* _PROVIDED MATERIAL_:
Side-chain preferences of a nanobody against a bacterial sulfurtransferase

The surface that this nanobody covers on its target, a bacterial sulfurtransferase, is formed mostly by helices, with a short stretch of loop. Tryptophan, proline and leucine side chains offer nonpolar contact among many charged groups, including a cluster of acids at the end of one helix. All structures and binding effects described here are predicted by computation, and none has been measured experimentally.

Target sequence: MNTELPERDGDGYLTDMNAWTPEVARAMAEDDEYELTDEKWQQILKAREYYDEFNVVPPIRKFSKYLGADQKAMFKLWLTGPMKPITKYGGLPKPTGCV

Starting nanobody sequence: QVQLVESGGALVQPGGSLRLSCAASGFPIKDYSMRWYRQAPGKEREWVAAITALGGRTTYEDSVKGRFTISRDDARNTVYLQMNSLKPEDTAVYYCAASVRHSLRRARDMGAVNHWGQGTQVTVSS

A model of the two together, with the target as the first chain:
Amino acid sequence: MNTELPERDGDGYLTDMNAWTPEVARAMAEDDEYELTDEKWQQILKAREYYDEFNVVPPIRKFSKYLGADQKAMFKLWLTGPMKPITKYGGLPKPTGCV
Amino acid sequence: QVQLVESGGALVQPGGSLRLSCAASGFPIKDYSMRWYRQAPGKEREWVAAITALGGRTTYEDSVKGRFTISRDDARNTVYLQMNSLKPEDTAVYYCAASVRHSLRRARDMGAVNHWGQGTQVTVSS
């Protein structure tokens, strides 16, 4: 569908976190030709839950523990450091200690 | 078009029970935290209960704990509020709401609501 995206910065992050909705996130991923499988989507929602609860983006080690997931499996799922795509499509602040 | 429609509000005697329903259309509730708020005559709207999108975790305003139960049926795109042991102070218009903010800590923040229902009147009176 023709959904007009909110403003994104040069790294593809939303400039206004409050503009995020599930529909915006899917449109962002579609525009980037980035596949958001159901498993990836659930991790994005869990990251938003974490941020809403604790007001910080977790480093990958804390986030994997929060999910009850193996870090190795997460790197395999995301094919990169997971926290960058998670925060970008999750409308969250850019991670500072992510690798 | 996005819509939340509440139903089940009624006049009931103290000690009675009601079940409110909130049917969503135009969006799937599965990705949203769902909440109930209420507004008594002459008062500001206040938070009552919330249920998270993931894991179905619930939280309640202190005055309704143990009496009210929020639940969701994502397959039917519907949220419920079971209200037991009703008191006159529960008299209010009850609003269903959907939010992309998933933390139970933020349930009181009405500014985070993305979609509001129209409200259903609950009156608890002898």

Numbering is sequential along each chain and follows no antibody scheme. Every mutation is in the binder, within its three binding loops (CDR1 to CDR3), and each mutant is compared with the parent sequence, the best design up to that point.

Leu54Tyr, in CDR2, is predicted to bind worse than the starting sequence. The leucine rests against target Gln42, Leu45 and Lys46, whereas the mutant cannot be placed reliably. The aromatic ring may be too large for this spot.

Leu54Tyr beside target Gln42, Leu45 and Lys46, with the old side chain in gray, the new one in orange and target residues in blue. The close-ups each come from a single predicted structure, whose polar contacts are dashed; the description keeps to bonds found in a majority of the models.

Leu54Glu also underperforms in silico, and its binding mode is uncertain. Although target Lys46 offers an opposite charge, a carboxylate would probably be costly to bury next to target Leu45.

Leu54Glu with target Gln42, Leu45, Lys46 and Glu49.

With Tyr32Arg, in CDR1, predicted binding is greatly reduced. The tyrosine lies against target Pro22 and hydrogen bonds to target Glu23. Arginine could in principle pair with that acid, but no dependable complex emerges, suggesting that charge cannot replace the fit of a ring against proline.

* _ABOUT THIS EXERCISE_:
Nothing but the exact lines of the data above, from the line containing "Leu54Glu with target" through the last, should appear in the answer.

* _PROBLEM SOLUTION_:
Leu54Glu with target Gln42, Leu45, Lys46 and Glu49.

With Tyr32Arg, in CDR1, predicted binding is greatly reduced. The tyrosine lies against target Pro22 and hydrogen bonds to target Glu23. Arginine could in principle pair with that acid, but no dependable complex emerges, suggesting that charge cannot replace the fit of a ring against proline.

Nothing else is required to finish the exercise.